Surprisingly, she backed off. “Look, I’m sorry. It’s just that I don’t know what else to tell you. If you think I’m lying, that I didn’t do it, then fine, keep investigating. Keep looking for other suspects. But until you find one, I’m your man—woman. I’ve confessed, and I won’t retract my confession. Because outside these walls, I’m as good as—”
“Dead?” Dan finished for her, suddenly sure he was onto something here. Just as Hale and Carter suspected, too. “Are Tony’s buddies after you? Come on, Miss O’Leary, tell me the truth. You need to trust somebody.”
“Now that’s funny.” She chuckled as though at a private joke. She looked away, shook her head at the blank wall to her right.
Dan searched her profile, hoping for a clue as to what made her tick. But what he saw, what he felt was…fear for her, that resurgence of protectiveness. And yeah, a whole lot of physical attraction. She was the only good-looking convict he’d ever seen…with all that auburn hair, that fringe of bangs across her forehead. The sweep of those high cheekbones. The perfect nose and full lips.
As if she felt the weight of his stare, she pivoted her head on that swan neck of hers and locked gazes with him. Dan caught his breath. Her green eyes shamed Ireland for richness of color. And shot to hell what might have remained of his professional detachment. Looking her right in the eye, leaning toward her, he crooned, “You don’t look like a murderer.”
She stiffened and pulled back…defensively, shutting him out. “Murder
ers have a look?”
“Yeah. They do. A look and a profile. And you don’t fit either.” With that, Dan scooted his chair back and crossed his legs, an ankle atop his opposite knee. Then, trying to catch her off guard, he said abruptly, “You never had a thing with Tony. There was no other woman. You just worked for him. So maybe you’re mob, too. Maybe you played with Tony’s numbers, played him for a fool and got him killed. Maybe you have ambitions and found a way to move up some in the organization.”
She nearly came out of her chair. “Me—in the mob? I don’t think so. And I did not get him killed. In fact, until that night I had no idea that Mr. LoBianco—Tony—was a—” She pressed her lips together and glared at him.
Again, Dan finished for her. “A mob boss from Vegas? You had no idea your lover was a what, Miss O’Leary?” Her frowning expression emphasized her high cheekbones and generous mouth. Dan shifted his weight, forced himself to focus on her eyes. “What are you really afraid of?”
She again attempted to cross her arms. Grimacing when her chains prevented it, she let her hands fall limp. “I’m not afraid of anything.”

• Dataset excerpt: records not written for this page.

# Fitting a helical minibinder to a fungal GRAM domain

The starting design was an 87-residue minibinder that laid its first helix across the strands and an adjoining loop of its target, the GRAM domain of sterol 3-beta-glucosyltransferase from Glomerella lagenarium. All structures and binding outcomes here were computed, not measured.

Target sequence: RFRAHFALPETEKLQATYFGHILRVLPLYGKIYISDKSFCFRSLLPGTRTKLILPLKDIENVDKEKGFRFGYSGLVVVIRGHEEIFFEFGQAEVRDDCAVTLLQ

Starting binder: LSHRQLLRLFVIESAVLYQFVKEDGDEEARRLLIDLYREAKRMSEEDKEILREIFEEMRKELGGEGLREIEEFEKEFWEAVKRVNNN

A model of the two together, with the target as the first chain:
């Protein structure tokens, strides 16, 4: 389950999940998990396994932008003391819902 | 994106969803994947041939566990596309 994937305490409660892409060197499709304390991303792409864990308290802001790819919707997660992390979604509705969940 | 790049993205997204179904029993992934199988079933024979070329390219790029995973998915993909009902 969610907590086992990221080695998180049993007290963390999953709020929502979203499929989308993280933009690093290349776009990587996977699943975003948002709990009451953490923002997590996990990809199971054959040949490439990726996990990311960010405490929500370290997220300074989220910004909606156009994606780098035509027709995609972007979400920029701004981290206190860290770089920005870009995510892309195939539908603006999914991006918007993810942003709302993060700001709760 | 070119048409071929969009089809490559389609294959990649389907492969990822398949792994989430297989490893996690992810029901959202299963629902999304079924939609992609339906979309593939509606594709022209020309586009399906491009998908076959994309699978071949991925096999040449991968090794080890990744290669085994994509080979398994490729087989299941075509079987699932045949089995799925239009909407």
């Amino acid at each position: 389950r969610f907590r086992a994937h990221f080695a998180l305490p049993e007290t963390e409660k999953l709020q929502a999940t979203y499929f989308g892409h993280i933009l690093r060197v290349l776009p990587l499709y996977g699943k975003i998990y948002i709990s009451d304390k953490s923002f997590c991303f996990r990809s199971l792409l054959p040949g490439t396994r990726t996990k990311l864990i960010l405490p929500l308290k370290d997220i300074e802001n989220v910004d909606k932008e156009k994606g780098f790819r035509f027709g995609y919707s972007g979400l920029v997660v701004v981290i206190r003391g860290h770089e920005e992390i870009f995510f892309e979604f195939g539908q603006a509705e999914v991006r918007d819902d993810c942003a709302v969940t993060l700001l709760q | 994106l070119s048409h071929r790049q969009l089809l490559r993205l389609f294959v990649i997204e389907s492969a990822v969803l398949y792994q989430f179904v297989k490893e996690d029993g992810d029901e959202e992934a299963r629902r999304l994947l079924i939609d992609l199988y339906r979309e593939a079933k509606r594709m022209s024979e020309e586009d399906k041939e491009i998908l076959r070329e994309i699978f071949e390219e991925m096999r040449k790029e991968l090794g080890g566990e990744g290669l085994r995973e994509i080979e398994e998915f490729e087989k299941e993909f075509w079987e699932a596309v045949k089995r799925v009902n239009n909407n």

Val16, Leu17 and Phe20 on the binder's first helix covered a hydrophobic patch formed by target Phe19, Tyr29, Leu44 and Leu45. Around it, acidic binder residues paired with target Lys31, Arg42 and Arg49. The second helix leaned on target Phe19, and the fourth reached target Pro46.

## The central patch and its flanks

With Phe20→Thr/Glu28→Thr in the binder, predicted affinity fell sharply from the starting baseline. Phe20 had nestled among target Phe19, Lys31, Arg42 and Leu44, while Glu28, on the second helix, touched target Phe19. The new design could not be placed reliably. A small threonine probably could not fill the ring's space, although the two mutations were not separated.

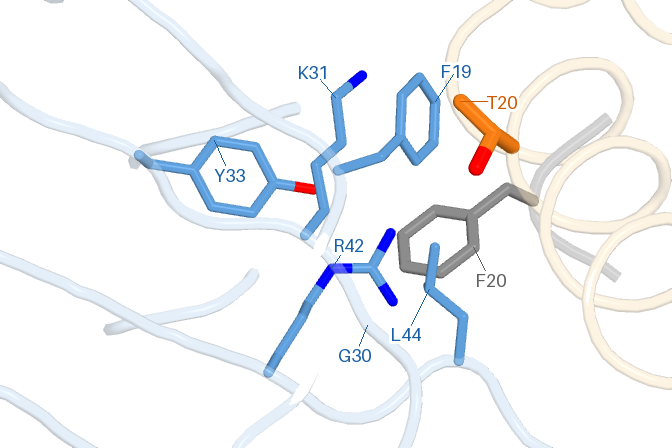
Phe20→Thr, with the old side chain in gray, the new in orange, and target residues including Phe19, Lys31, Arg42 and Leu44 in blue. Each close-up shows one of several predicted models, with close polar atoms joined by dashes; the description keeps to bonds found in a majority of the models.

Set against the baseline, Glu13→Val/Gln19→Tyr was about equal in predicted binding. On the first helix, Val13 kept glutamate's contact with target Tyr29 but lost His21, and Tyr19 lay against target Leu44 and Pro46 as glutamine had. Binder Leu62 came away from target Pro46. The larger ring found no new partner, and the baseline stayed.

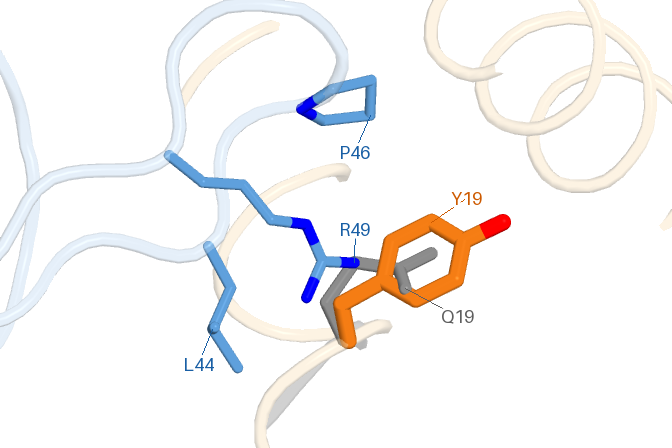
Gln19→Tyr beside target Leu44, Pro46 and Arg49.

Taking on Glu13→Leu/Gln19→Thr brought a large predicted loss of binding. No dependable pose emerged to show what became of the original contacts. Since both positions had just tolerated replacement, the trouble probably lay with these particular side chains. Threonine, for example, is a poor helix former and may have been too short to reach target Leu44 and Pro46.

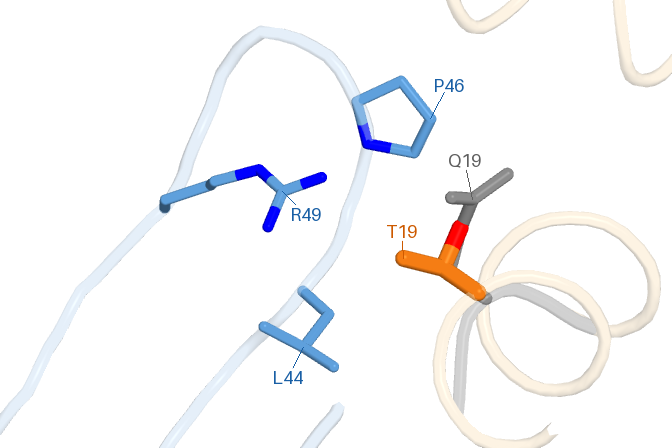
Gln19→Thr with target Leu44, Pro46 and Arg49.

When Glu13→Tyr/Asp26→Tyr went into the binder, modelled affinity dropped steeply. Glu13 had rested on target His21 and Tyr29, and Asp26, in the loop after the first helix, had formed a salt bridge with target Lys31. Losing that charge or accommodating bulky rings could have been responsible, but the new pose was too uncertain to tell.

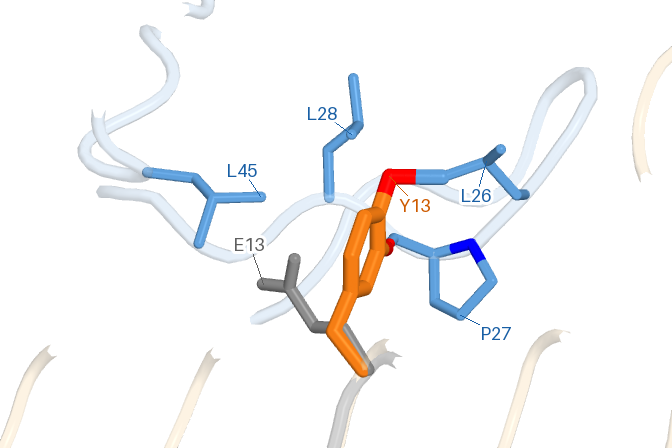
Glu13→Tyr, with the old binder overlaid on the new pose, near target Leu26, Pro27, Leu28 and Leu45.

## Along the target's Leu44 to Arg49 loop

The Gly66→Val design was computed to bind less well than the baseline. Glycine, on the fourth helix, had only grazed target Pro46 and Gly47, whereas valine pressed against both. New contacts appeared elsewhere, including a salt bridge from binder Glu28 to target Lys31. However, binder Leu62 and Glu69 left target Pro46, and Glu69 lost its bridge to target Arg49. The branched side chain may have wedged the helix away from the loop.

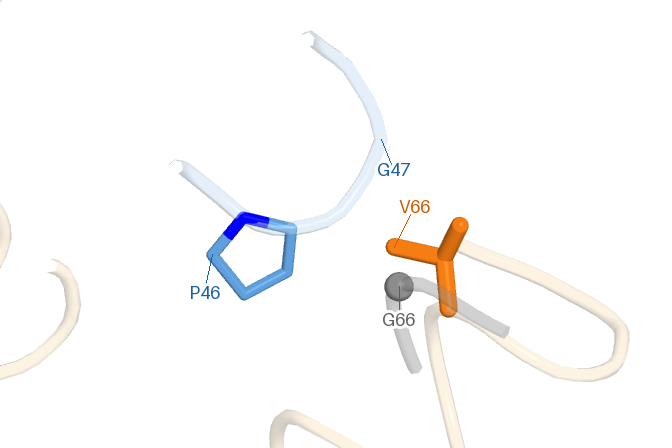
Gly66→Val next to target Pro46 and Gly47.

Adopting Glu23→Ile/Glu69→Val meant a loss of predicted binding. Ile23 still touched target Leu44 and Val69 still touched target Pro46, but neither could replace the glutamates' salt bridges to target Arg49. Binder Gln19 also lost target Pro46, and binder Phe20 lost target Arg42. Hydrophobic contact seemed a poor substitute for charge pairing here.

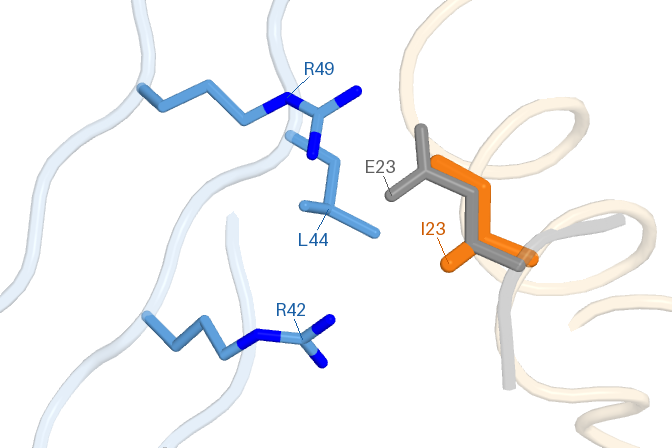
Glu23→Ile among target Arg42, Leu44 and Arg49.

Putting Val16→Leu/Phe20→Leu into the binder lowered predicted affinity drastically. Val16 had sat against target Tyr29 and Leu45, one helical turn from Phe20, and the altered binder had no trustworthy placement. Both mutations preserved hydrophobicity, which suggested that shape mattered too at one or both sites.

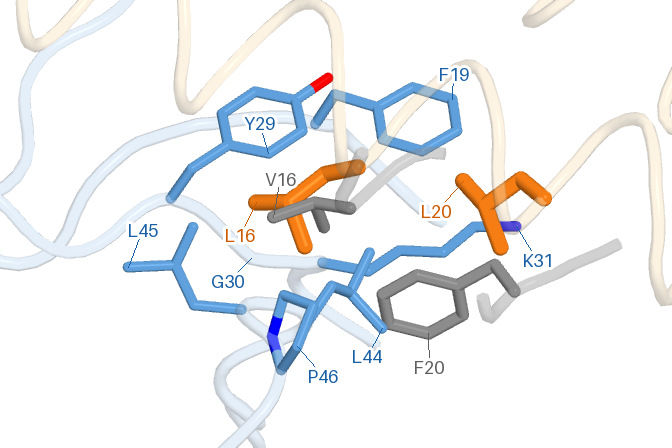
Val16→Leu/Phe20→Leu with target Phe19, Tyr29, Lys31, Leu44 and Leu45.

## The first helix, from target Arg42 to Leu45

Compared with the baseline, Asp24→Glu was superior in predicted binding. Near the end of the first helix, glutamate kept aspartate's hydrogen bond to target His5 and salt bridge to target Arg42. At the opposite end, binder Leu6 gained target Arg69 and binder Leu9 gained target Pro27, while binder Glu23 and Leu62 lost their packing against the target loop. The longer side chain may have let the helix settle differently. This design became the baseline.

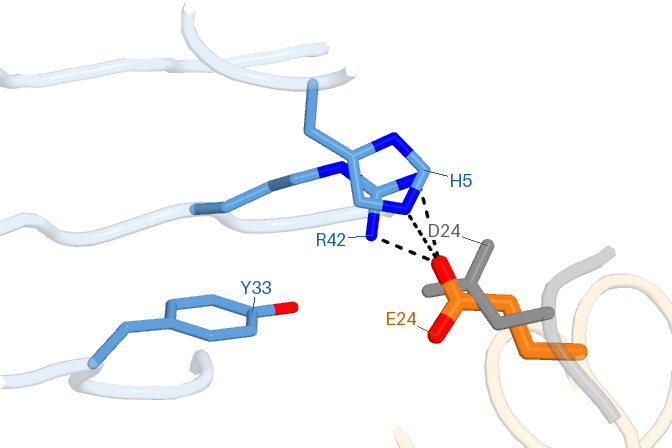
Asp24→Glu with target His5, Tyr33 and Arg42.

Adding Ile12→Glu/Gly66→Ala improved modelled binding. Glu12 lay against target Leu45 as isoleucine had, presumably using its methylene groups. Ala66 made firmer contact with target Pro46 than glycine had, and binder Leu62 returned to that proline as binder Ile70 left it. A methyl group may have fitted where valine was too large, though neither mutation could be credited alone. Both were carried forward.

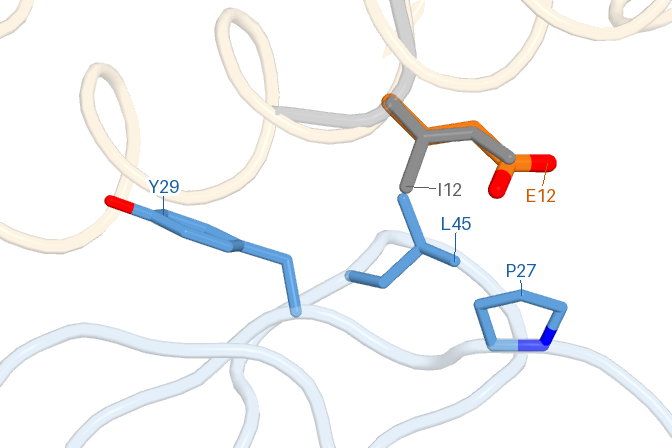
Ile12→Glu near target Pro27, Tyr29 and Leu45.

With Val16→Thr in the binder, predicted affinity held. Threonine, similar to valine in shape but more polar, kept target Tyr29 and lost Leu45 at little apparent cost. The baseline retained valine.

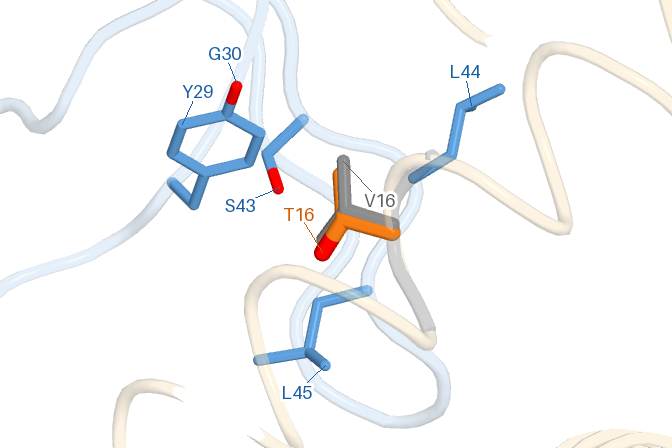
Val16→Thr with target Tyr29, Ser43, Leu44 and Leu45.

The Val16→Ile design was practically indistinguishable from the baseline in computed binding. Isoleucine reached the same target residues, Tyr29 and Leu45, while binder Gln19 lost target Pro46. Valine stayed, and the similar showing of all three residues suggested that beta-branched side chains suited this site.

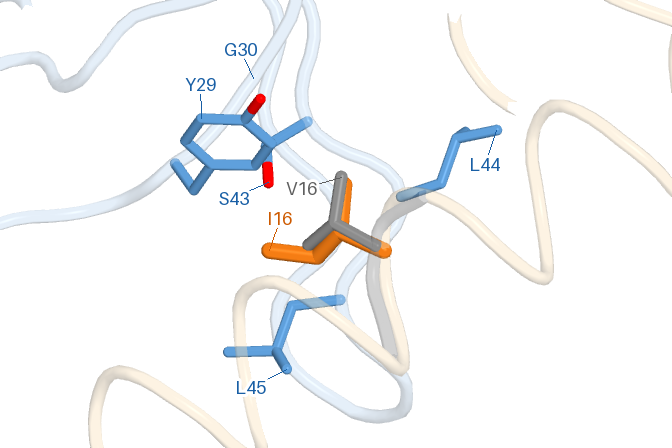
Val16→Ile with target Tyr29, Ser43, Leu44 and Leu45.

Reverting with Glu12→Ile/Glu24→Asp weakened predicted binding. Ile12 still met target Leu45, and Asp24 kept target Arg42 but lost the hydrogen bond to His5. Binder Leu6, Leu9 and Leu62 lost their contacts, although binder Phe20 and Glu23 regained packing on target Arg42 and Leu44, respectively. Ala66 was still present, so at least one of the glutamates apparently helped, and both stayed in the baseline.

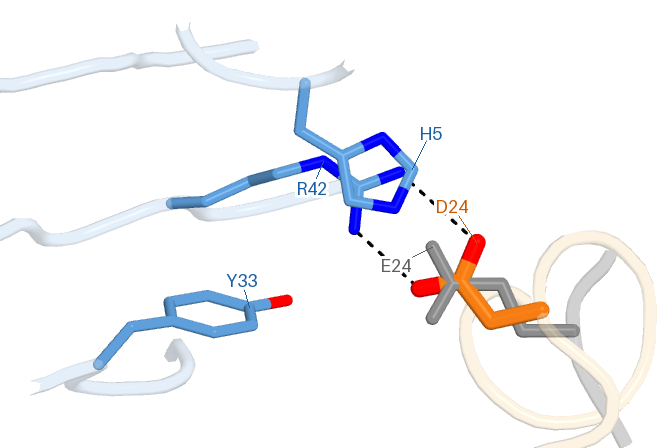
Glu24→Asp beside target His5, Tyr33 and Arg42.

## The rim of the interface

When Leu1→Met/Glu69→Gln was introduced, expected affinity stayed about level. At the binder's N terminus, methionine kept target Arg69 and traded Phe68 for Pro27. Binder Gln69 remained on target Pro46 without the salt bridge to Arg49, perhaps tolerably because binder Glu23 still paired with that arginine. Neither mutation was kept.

“Everyone’s afraid of something,” he said quietly. “We just need to work on whatever it is that’s scaring you.” In the face of her defiant silence, Dan stood up, shrugged into his windbreaker. Then he turned away and stalked to the locked door. He pressed a button on the intercom set into the wall and spoke into it. “Griffin, I need your keys, man.”
He stepped back when a key turned in the lock. The door opened to reveal a potbellied, balding guard who dangled a ring of keys from his hand. Griffin sorted through them, found the one he wanted and held the ring out by that key. Dan took it, saying, “Thanks. We’ll be out of here in a minute.”
The guard nodded, cut his gaze to the prisoner then exited the room, closing the door behind him. Dan approached his prisoner, crooking a finger at her and saying, “Stand up, please.”